_Exercise goal_. In the entries that follow, the lines from the line containing "Leu61 to Asp, laid" up to and including the line containing "Ser39 to Trp, laid" must be copied exactly, with pictures omitted.

(Stored items from a collection)
▬▬▬▬▬▬▬▬▬▬
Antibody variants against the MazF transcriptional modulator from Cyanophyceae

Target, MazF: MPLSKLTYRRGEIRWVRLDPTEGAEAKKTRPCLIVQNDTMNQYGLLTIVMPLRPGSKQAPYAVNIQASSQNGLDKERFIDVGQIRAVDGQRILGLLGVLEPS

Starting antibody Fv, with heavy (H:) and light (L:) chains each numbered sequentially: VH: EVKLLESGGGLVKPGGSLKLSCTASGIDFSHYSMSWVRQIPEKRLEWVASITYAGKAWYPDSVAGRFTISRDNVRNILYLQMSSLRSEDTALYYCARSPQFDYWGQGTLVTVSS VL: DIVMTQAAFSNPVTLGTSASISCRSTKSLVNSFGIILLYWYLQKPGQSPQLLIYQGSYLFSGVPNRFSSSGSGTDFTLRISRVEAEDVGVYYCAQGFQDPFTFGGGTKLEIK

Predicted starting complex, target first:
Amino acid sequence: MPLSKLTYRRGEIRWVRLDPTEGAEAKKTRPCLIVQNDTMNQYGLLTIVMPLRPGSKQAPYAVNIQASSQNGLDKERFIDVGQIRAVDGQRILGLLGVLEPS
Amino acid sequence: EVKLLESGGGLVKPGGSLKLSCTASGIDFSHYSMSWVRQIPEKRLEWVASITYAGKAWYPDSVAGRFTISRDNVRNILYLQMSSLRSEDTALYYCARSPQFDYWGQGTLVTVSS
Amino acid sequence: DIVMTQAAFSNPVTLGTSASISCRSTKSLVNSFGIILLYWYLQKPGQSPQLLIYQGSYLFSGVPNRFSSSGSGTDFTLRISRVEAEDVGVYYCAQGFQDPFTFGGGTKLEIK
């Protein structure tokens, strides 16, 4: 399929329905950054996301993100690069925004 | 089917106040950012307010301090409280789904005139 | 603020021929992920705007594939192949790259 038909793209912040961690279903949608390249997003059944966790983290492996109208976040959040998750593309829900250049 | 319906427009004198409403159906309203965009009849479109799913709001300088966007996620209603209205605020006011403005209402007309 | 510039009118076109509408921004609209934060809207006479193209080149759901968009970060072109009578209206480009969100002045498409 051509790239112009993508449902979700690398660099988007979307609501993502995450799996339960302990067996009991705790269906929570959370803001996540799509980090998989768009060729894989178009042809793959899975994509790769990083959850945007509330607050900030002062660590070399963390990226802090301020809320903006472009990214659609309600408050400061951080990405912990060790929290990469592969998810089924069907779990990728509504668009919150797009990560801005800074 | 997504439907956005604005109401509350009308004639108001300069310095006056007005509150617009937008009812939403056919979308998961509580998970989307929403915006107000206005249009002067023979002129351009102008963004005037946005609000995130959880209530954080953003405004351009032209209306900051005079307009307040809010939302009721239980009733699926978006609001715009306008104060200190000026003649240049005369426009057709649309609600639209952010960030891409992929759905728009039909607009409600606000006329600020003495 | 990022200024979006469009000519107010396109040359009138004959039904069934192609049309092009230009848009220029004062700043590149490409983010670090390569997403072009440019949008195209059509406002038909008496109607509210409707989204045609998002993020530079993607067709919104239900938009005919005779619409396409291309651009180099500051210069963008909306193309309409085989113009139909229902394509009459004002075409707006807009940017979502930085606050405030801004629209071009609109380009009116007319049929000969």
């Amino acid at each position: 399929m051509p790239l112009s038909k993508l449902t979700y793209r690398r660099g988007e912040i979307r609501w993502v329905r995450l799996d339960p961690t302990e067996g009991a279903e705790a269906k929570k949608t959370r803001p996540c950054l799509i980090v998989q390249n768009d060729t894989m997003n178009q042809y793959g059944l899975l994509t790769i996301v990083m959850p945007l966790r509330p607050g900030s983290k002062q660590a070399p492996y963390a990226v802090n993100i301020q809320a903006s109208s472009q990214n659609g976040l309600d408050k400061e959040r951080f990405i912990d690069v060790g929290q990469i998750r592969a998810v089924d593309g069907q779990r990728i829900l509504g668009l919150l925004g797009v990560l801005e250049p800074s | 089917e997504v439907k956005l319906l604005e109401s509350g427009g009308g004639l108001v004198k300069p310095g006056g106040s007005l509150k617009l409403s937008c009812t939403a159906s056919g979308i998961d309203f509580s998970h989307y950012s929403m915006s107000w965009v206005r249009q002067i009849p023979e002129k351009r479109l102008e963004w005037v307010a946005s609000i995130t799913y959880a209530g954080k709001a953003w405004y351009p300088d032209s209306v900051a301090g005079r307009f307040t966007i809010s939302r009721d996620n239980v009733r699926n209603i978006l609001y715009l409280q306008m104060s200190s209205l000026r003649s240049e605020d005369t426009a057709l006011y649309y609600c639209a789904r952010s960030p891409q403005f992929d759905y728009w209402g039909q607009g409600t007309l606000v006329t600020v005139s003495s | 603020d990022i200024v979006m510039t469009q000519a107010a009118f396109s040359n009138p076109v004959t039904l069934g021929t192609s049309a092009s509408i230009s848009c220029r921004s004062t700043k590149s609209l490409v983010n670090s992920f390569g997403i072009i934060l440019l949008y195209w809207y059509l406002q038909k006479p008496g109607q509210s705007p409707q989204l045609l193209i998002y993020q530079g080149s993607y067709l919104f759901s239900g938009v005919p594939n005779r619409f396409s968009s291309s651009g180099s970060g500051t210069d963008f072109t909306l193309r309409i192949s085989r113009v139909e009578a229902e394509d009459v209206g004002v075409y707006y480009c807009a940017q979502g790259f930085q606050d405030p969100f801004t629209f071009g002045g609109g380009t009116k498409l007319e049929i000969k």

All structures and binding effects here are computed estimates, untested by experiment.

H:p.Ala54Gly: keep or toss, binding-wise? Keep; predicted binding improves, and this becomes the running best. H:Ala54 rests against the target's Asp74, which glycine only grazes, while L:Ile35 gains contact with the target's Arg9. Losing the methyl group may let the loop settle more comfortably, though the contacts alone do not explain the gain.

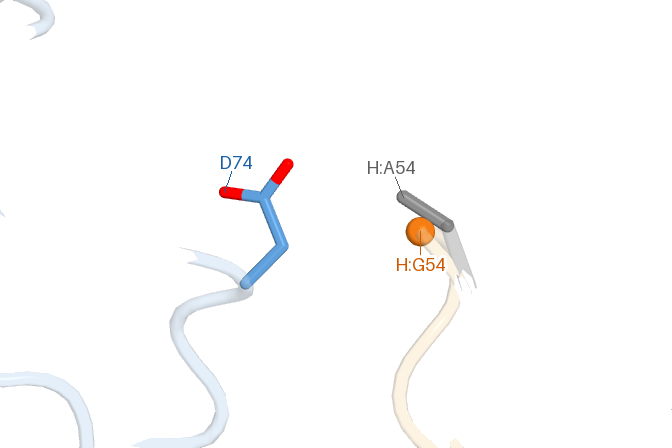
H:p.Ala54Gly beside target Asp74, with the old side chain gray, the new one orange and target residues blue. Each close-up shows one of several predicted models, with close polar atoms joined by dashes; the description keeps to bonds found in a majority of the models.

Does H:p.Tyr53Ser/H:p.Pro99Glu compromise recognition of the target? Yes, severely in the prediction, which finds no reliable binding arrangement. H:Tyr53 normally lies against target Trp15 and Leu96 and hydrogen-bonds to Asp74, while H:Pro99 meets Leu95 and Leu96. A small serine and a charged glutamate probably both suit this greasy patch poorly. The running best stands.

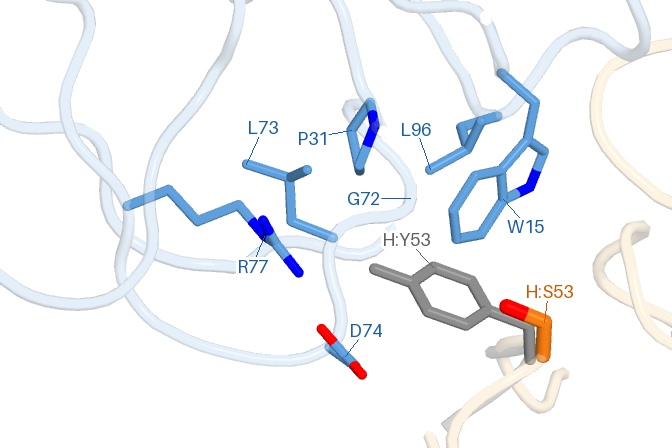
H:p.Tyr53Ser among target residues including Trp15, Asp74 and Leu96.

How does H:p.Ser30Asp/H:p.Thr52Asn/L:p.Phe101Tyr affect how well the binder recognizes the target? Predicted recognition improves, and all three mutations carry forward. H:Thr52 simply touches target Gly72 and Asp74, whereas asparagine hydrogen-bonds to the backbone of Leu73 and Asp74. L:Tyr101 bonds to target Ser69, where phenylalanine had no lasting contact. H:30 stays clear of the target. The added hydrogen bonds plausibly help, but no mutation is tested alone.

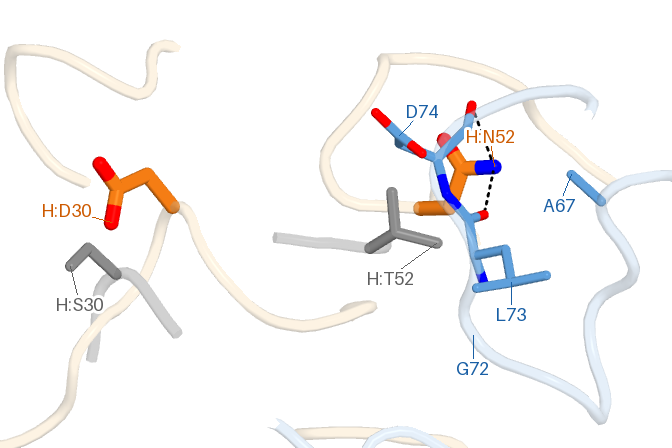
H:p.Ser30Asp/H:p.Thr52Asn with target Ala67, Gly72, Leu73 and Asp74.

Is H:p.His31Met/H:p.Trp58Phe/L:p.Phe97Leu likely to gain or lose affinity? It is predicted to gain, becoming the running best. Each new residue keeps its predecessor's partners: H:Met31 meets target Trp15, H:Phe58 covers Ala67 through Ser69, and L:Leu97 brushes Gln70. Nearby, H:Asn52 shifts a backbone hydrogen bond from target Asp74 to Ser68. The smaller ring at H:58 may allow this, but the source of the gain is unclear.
▬▬▬▬▬▬▬▬▬▬
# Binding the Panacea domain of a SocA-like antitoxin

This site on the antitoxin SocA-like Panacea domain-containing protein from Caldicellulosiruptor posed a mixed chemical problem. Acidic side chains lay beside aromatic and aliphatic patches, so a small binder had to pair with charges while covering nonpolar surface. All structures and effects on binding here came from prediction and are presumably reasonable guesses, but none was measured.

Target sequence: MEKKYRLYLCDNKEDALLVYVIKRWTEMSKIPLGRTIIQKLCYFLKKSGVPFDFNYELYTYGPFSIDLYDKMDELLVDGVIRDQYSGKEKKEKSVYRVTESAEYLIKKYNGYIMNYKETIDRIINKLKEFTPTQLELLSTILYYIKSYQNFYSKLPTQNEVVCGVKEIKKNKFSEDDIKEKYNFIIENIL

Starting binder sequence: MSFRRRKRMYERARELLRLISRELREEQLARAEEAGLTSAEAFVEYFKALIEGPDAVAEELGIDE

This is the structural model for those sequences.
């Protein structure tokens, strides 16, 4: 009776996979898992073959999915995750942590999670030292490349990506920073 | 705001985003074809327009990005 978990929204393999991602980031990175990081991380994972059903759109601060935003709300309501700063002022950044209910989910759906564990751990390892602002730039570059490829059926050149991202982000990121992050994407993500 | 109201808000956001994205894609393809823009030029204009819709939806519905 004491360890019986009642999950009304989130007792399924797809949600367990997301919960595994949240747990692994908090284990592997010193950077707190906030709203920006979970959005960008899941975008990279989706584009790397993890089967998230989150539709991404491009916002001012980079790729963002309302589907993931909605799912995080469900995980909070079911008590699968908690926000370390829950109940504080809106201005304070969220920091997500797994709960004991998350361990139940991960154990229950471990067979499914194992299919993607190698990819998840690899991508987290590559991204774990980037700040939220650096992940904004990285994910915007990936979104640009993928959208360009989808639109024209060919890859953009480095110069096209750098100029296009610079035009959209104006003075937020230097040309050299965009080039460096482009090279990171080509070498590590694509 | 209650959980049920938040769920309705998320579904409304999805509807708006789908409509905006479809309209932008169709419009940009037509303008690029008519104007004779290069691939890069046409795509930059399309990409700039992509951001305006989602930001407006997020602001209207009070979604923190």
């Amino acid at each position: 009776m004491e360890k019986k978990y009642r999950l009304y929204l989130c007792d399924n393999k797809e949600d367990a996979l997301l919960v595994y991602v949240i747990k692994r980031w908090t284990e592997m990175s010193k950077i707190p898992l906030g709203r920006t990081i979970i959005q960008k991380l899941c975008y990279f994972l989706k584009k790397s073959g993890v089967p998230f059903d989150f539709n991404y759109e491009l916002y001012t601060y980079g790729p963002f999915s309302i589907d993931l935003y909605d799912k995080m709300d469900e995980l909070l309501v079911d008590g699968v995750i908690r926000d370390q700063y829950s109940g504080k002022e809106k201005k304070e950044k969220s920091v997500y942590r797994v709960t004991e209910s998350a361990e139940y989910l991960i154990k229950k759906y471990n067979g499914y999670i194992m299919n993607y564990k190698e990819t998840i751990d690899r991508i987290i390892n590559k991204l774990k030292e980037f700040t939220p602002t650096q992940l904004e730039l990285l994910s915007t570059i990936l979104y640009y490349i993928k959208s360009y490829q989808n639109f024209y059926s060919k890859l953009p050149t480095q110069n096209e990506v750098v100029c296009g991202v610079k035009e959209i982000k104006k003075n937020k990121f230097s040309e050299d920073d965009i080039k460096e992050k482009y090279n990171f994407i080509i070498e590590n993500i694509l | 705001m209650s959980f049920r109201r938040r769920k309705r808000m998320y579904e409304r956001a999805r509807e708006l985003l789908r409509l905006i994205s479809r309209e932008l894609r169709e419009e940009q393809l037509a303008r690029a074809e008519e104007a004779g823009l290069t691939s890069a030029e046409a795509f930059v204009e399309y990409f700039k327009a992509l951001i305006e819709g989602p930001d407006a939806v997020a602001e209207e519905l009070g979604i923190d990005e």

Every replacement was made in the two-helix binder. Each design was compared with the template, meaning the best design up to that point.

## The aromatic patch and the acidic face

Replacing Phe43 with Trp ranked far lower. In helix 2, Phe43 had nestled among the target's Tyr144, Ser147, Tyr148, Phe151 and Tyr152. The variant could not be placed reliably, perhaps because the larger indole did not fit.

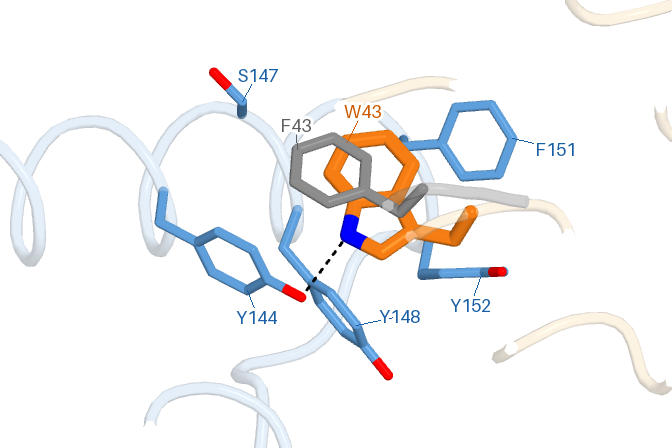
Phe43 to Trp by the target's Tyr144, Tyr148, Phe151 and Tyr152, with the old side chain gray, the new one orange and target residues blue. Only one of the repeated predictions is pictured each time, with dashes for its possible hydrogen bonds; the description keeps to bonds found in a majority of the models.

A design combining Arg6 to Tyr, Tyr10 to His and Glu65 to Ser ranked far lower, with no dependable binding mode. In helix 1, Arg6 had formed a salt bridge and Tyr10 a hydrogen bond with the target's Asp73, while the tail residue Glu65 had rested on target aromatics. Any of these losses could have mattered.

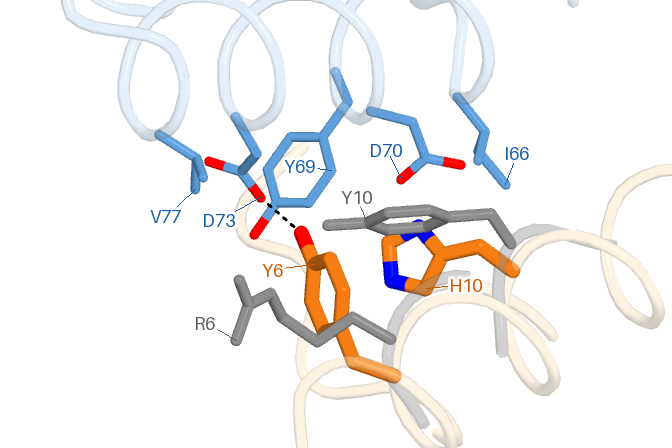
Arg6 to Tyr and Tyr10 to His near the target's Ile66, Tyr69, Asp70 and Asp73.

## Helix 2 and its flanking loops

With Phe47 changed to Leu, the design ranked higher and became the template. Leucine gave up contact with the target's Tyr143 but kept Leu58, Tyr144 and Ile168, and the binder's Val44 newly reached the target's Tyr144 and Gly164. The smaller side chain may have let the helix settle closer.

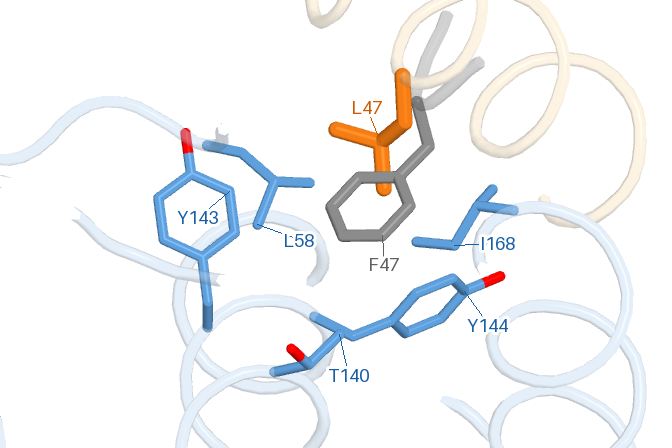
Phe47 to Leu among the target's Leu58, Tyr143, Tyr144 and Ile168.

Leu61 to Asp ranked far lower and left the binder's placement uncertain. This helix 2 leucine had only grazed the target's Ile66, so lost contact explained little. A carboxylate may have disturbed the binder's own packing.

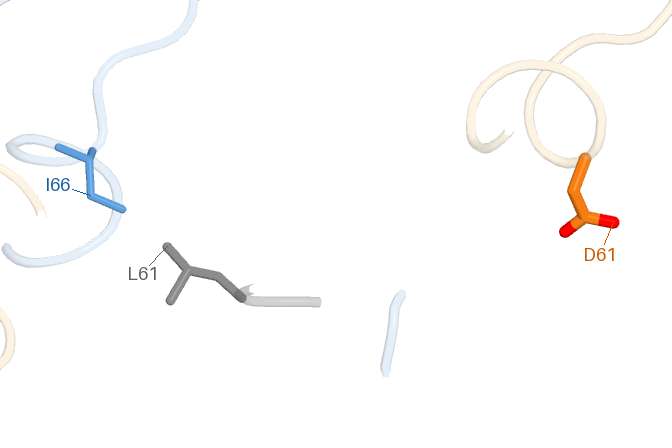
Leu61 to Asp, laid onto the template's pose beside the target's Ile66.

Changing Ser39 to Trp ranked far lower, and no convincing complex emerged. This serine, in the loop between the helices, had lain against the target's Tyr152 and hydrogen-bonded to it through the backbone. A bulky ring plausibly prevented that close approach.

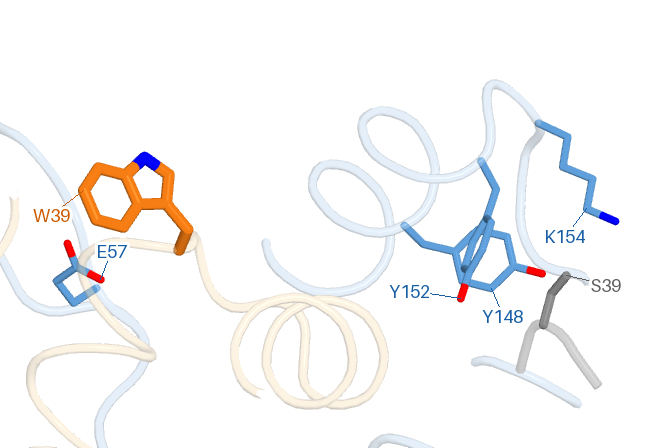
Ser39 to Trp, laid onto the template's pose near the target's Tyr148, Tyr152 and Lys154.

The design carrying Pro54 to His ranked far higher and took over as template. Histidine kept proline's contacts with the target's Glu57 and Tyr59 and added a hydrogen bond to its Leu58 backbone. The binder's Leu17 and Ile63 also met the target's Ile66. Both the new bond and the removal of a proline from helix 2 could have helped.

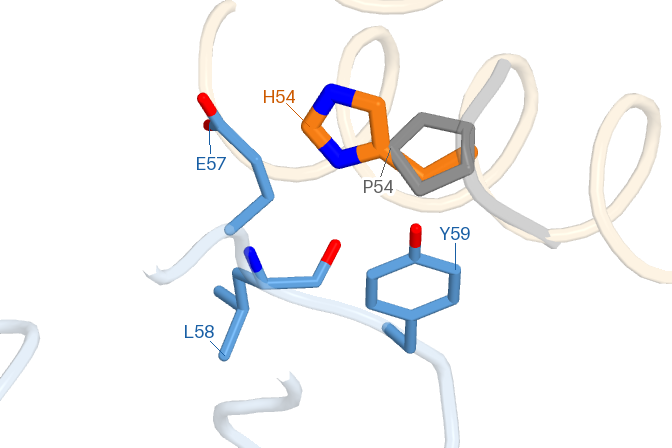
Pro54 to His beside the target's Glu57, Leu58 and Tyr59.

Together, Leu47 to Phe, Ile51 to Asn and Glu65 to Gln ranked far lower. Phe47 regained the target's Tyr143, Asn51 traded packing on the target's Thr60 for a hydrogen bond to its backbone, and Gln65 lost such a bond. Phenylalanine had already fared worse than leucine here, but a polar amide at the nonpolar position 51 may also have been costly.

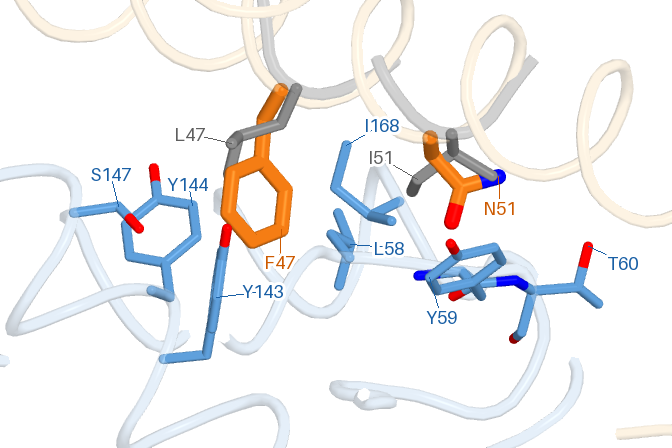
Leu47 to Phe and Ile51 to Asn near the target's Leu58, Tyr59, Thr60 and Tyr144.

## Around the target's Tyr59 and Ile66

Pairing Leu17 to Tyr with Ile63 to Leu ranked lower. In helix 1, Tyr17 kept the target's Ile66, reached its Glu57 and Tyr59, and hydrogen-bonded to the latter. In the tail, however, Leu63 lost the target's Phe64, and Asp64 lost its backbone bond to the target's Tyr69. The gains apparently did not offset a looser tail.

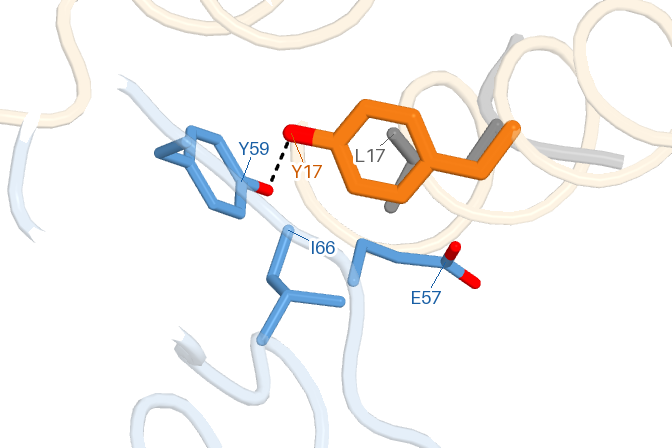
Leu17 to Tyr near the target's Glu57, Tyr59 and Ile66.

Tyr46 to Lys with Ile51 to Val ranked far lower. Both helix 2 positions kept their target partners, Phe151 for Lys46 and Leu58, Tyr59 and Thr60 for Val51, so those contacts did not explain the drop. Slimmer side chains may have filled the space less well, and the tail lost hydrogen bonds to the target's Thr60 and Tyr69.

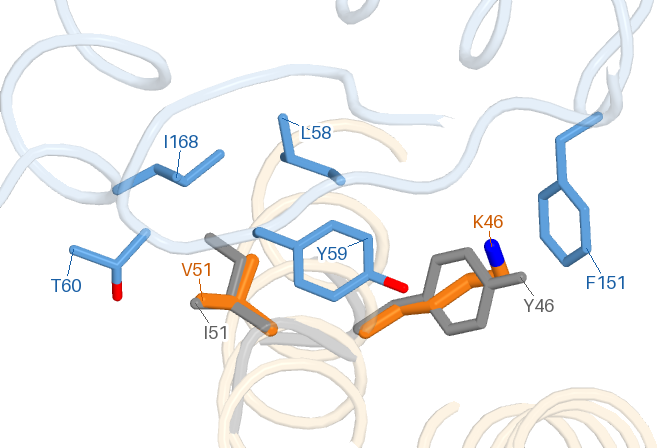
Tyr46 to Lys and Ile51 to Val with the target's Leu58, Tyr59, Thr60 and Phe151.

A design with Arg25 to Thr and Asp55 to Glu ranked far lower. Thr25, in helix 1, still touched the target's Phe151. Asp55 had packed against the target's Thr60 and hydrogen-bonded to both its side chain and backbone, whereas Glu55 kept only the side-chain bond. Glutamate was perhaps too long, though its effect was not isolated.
▬▬▬▬▬▬▬▬▬▬
_Task solution_.
Leu61 to Asp, laid onto the template's pose beside the target's Ile66.

Changing Ser39 to Trp ranked far lower, and no convincing complex emerged. This serine, in the loop between the helices, had lain against the target's Tyr152 and hydrogen-bonded to it through the backbone. A bulky ring plausibly prevented that close approach.

Ser39 to Trp, laid onto the template's pose near the target's Tyr148, Tyr152 and Lys154.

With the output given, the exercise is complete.